In justice to ourself we desire to state that the Cheyenne Sun has villified us and placed us in a false position before the public.

It has stated that while at Rock Creek station, in the early part of the week, we were taken for a peanutter, and otherwise ill-treated at the railroad eating corral and omelette emporium, and that in consequence of such treatment we shed great, scalding tears as large as watermelons. This is not true. We did shed the tears as above set forth, but not because of ill-treatment on the part of the eating-house proprietor.

It was the presence of death that broke our heart and opened the fountains of our great deep, so to speak, when we poured the glucose syrup on our pancakes, the stiff and cold remains of a large beetle and two cunning little twin cockroaches fell out into our plate, and lay there hushed in an eternal repose.

Death to us is all powerful. The King of Terrors is to us the mighty sovereign before whom we must all bow, from the mighty emperor down to the meanest slave, from the railroad superintendent, riding in his special car, down to the humblest humorist, all alike must some day curl up and die. This saddens us at all times, but more peculiarly so when Death, with his relentless lawn-mower, has gathered in the young anu innocent. This was the case where two little twin cockroaches, whose lives had been unspotted, and whose years had been unclouded by wrong and selfishness were called upon to meet death together. In the stillness of the night, when others slept, these affectionate little twins crept into the glucose syrup and died.

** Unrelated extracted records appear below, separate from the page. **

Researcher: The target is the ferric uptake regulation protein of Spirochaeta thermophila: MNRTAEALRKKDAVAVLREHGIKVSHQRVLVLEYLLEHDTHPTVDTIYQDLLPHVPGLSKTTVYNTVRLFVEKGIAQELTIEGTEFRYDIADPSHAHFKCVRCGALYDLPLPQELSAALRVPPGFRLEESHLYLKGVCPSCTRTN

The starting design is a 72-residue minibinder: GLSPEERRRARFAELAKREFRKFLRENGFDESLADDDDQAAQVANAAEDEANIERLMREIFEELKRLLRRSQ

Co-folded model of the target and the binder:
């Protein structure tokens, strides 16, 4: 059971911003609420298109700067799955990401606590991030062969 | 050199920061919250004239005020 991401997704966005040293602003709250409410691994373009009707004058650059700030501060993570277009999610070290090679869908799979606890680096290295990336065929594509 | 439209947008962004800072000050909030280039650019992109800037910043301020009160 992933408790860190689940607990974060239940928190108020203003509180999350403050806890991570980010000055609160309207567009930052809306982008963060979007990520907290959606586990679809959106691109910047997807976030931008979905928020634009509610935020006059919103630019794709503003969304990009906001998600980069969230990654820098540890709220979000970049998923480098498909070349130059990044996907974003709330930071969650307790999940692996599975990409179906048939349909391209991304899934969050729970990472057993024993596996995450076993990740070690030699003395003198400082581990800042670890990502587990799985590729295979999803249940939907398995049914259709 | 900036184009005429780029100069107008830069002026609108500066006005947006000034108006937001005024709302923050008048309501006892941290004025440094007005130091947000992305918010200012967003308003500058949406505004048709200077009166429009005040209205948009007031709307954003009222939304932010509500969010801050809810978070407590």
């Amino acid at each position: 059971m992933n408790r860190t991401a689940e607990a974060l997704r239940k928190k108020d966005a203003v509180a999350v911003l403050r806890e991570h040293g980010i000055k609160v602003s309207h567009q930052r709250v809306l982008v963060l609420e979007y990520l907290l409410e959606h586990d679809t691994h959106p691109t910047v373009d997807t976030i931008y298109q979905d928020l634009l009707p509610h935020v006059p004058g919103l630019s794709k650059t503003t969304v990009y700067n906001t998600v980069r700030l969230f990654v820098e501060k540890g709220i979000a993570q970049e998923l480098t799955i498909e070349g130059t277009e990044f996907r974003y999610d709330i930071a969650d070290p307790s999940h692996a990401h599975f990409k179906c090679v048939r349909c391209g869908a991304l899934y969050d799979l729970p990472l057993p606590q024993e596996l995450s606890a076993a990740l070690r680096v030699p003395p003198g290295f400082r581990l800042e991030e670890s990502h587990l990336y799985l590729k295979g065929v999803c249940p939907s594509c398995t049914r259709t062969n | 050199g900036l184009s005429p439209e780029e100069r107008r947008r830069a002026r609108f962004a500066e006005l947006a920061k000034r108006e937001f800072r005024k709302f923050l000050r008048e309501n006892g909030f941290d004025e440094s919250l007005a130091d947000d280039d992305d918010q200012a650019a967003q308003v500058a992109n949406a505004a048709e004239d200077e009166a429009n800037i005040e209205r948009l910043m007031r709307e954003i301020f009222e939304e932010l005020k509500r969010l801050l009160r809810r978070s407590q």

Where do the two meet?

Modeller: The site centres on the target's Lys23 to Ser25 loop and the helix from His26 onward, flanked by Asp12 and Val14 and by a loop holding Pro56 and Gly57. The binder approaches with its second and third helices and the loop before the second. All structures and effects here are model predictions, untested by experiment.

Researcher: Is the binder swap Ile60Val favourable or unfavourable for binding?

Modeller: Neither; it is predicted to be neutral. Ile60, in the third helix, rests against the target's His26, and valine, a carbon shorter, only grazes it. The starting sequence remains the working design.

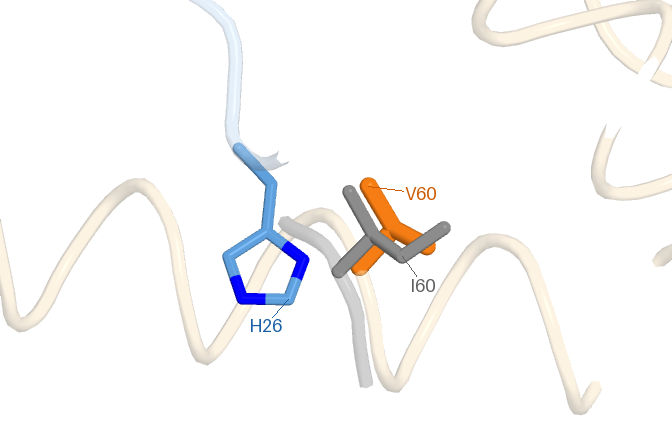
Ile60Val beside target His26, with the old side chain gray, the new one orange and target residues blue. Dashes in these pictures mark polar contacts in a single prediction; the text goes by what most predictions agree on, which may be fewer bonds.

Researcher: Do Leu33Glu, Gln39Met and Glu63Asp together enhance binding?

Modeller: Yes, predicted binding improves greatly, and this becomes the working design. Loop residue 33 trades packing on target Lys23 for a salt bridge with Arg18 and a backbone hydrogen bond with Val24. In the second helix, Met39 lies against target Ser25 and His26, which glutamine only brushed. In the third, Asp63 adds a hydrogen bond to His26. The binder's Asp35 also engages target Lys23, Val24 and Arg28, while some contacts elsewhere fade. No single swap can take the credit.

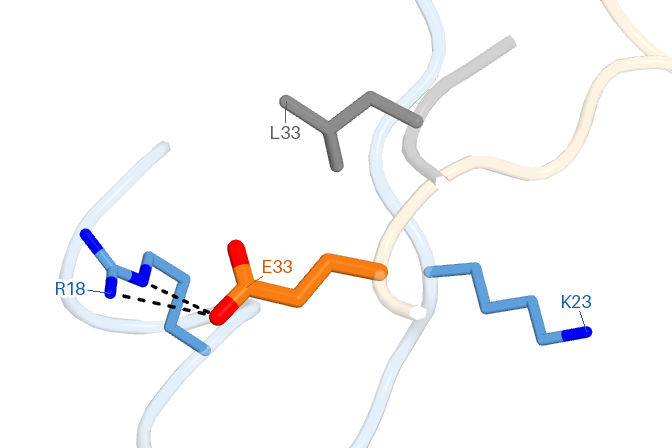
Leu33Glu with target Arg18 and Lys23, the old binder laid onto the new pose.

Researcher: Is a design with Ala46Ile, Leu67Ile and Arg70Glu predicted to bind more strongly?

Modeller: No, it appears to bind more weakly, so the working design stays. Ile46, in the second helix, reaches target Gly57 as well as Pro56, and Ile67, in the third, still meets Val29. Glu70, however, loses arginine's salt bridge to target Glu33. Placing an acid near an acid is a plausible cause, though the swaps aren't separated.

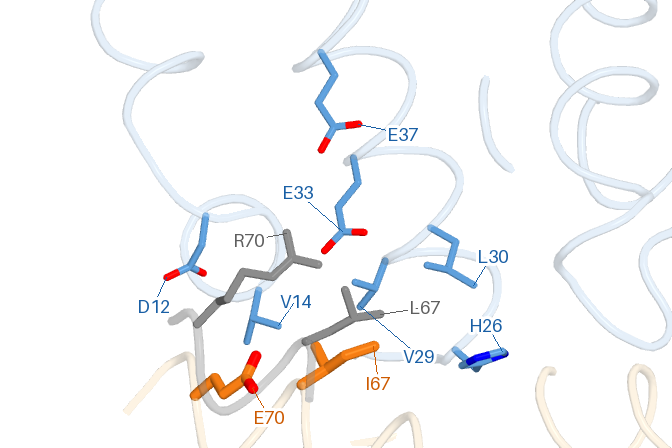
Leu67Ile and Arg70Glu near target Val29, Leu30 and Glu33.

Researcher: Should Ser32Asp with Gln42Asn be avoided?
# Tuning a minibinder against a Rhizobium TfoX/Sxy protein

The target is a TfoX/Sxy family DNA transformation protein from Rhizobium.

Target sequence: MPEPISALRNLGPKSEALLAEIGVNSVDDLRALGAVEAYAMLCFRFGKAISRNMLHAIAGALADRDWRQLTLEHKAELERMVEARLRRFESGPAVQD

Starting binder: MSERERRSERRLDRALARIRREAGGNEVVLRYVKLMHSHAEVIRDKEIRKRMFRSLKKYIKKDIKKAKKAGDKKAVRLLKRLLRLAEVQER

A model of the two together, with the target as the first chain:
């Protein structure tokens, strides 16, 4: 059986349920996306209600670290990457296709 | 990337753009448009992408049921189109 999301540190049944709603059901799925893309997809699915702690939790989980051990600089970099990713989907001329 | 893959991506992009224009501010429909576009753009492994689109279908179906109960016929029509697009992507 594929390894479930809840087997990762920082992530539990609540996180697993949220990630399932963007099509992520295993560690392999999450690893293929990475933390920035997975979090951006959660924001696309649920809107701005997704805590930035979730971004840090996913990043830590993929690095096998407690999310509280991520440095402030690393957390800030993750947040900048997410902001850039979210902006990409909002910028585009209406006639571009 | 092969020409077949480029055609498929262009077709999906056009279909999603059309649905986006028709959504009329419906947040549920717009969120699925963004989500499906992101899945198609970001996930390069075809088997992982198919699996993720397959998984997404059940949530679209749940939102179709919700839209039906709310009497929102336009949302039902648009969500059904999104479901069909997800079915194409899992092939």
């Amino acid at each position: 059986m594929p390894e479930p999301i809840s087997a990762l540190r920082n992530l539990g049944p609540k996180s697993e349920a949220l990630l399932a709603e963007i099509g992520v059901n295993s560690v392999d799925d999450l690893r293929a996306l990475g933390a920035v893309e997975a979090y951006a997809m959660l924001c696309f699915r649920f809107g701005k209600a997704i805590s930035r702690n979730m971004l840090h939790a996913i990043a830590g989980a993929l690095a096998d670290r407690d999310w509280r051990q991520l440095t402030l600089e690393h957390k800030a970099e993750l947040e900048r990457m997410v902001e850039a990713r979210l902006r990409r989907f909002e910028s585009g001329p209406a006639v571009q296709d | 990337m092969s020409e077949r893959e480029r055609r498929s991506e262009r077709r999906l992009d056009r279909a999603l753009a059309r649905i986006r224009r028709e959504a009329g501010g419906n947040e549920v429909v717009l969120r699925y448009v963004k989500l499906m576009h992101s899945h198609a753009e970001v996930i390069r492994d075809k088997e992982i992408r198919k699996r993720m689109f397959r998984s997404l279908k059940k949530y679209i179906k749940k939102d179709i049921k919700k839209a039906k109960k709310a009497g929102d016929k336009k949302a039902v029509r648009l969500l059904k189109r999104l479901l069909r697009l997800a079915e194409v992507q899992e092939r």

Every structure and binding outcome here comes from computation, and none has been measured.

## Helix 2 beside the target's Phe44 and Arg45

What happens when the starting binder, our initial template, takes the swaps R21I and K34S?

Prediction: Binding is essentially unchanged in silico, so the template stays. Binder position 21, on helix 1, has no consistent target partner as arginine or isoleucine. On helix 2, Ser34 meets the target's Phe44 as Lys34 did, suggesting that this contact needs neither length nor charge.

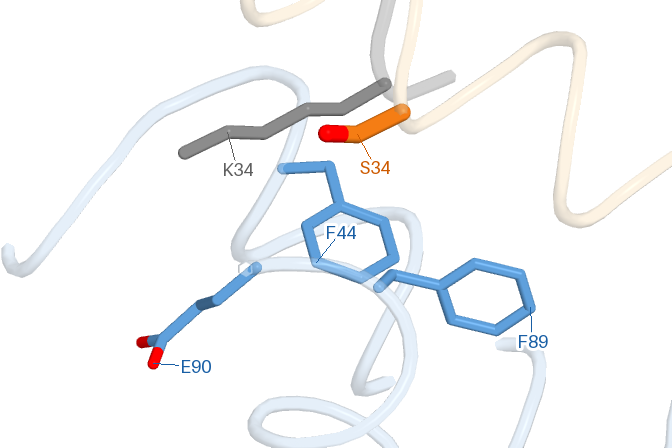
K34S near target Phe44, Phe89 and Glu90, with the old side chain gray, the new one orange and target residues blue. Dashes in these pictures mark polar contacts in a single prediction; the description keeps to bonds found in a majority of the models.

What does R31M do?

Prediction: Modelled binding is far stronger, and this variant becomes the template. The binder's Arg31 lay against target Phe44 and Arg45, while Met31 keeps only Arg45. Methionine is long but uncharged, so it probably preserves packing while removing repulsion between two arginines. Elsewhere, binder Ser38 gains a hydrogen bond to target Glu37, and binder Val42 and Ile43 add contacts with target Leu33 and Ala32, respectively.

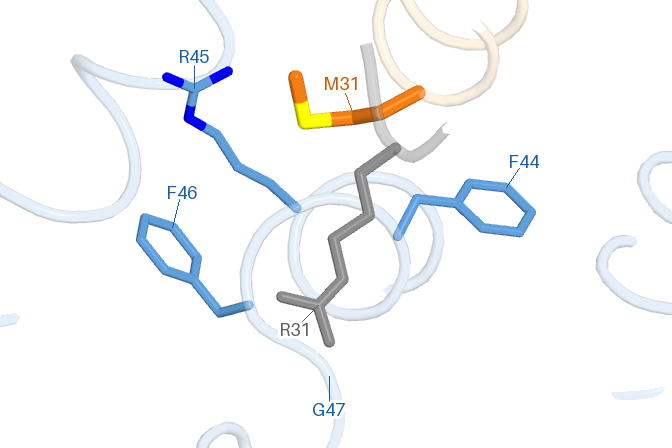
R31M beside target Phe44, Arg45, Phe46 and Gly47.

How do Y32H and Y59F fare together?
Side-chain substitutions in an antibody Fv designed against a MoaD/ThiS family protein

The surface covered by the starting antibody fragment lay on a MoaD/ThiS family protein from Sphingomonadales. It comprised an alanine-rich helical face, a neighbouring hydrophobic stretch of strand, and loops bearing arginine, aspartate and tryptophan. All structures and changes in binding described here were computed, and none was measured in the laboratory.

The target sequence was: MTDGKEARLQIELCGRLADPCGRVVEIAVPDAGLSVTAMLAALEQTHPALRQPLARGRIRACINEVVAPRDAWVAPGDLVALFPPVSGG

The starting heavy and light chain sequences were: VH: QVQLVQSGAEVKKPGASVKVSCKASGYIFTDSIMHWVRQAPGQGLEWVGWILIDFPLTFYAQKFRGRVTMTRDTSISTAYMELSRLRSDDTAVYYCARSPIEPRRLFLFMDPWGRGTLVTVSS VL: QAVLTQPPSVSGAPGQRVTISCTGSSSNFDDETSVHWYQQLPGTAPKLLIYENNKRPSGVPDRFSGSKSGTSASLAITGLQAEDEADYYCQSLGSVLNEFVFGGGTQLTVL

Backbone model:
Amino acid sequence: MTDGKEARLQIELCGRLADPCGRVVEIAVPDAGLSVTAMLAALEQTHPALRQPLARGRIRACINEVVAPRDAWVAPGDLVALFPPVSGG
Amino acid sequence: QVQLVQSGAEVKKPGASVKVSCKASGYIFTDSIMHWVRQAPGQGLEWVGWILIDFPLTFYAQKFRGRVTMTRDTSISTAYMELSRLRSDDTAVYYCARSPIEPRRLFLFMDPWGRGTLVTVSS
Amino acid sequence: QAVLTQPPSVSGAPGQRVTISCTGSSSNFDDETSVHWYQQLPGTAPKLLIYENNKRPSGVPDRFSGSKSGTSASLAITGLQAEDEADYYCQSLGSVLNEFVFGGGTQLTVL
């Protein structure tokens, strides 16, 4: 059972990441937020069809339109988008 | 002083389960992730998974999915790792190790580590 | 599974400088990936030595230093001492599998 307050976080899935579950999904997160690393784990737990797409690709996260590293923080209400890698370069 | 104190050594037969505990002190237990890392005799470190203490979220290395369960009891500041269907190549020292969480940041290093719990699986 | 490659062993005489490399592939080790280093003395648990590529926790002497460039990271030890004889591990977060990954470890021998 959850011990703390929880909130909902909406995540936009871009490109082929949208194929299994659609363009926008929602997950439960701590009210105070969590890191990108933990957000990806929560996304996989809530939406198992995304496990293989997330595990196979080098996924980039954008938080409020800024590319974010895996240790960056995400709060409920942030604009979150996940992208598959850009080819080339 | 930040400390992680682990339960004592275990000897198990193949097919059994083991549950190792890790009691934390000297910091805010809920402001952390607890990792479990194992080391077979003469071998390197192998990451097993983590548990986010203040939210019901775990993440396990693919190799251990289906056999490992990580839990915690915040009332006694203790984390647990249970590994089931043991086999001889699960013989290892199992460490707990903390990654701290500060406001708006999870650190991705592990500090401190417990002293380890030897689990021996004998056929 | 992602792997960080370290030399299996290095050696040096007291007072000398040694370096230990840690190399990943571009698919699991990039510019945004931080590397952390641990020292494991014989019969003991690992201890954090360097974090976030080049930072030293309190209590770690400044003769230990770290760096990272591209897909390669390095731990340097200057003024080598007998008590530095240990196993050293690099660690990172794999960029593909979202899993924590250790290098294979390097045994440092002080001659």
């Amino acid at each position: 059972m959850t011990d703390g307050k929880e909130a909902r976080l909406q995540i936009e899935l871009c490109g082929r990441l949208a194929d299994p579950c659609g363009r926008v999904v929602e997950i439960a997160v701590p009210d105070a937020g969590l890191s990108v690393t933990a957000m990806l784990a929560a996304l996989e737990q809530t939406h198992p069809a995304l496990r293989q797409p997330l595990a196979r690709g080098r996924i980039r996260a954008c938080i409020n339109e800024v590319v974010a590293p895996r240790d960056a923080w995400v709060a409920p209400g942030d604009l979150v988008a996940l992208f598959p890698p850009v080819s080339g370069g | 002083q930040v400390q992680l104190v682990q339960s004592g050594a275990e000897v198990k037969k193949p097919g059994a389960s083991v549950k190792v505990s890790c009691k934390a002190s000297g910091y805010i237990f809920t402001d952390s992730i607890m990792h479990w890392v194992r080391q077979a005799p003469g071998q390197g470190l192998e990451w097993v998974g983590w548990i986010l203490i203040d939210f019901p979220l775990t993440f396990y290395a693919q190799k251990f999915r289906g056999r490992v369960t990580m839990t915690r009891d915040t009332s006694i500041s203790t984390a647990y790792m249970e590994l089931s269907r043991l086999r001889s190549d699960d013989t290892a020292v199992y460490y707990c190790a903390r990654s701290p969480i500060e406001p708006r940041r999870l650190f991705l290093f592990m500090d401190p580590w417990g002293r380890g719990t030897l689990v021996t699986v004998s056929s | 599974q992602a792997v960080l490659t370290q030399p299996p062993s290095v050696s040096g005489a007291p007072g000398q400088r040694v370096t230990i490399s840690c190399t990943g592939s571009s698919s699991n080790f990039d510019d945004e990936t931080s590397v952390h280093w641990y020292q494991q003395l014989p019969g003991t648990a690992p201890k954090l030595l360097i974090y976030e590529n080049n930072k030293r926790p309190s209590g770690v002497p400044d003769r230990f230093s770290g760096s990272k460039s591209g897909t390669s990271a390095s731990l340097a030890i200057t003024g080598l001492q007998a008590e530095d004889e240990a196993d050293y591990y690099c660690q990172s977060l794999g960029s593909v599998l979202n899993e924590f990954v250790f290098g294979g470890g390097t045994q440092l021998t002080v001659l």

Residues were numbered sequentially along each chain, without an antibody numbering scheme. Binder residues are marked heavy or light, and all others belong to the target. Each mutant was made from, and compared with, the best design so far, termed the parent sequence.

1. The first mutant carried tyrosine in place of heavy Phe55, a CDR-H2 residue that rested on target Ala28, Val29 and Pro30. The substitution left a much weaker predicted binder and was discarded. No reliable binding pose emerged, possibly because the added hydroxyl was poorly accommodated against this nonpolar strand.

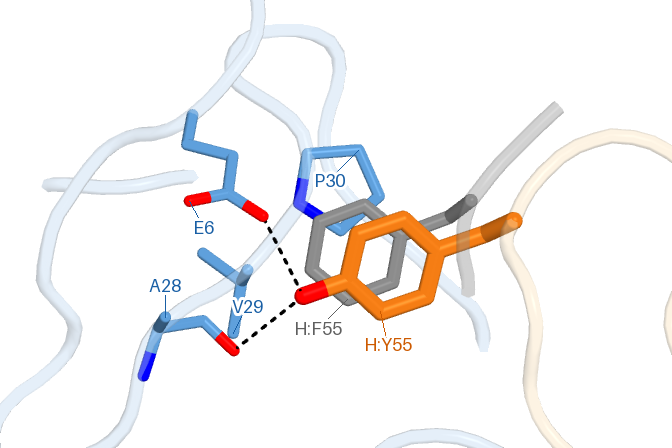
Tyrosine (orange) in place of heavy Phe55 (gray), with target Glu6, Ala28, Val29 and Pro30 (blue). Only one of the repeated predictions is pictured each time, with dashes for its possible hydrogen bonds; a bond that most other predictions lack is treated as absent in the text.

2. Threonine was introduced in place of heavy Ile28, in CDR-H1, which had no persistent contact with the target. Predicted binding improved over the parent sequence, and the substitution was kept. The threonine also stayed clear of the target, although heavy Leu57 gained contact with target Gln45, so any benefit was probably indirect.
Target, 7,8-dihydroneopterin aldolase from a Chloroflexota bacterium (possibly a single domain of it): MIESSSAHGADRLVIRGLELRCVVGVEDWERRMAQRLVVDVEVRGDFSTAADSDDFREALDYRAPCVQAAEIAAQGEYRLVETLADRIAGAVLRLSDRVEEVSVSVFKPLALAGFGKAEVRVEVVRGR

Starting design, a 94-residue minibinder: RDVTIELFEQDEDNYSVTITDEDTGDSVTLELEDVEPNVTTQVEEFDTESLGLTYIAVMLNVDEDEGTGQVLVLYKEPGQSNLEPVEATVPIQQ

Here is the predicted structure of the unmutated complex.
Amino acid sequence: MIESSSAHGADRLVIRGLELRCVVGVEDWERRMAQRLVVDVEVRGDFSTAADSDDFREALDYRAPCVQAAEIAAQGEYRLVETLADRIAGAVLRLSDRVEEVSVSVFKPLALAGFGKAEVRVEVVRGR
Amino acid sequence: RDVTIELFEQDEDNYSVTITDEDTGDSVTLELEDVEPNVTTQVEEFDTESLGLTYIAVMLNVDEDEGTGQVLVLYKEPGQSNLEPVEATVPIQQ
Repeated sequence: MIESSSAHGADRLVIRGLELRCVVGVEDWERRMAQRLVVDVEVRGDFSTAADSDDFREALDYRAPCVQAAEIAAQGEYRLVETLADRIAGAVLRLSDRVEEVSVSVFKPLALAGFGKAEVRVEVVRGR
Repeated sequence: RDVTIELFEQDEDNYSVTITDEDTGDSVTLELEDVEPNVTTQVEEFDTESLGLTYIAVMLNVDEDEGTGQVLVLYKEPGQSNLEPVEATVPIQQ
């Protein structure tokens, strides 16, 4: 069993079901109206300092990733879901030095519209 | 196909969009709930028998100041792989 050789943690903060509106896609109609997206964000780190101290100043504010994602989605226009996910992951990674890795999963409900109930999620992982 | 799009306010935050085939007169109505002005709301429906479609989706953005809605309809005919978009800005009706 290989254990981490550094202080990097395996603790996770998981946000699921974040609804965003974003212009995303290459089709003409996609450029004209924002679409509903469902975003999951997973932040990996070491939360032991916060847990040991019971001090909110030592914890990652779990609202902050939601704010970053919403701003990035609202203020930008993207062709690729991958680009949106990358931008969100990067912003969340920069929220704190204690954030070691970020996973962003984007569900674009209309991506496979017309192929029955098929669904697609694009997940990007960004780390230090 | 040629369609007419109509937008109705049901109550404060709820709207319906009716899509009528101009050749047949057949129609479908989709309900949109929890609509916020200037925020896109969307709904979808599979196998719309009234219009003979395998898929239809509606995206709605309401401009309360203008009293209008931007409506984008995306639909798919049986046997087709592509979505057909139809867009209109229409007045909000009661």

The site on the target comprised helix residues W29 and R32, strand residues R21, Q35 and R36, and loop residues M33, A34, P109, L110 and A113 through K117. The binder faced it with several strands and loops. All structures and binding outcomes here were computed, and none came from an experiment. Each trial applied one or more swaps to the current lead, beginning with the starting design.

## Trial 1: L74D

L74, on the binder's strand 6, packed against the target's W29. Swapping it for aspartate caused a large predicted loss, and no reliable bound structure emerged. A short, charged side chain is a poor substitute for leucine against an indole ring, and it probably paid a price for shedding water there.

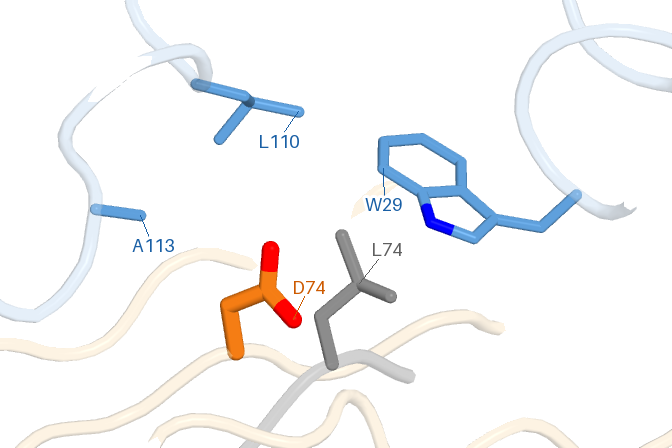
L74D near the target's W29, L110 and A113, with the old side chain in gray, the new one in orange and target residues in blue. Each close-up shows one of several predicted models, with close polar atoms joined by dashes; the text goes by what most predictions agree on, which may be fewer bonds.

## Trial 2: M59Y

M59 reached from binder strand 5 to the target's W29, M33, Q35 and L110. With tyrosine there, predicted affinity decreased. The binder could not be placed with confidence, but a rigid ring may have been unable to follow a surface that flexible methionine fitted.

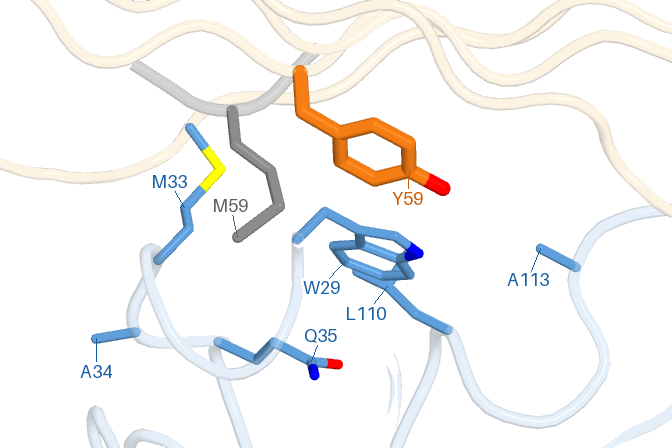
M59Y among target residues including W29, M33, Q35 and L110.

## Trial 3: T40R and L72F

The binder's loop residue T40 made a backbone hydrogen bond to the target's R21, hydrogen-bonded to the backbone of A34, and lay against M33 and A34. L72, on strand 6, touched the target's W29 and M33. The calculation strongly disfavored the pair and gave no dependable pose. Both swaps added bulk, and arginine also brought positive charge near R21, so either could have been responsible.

We hope no one will misrepresent this matter. We did weep, and we are not ashamed to own it. We sat there and sobbed until the tablecloth was wet for four feet, and the venerable ham was floating around in tears. It was not for ourself, however, that we wept. No unkindness on the part of an eating house ever provoked such a tornado of woe. We just weep when we see death and are brought in close contact with it. And we were not the only one that shed tears. Dickinson and Warren wept, strong men as they were. Even the butter wept. Strong as it was it could not control its emotions.

We don’t very often answer a newspaper attack, but when we are accused of weeping till people have to take off their boots and wring out their socks, we want the public to know what it is for.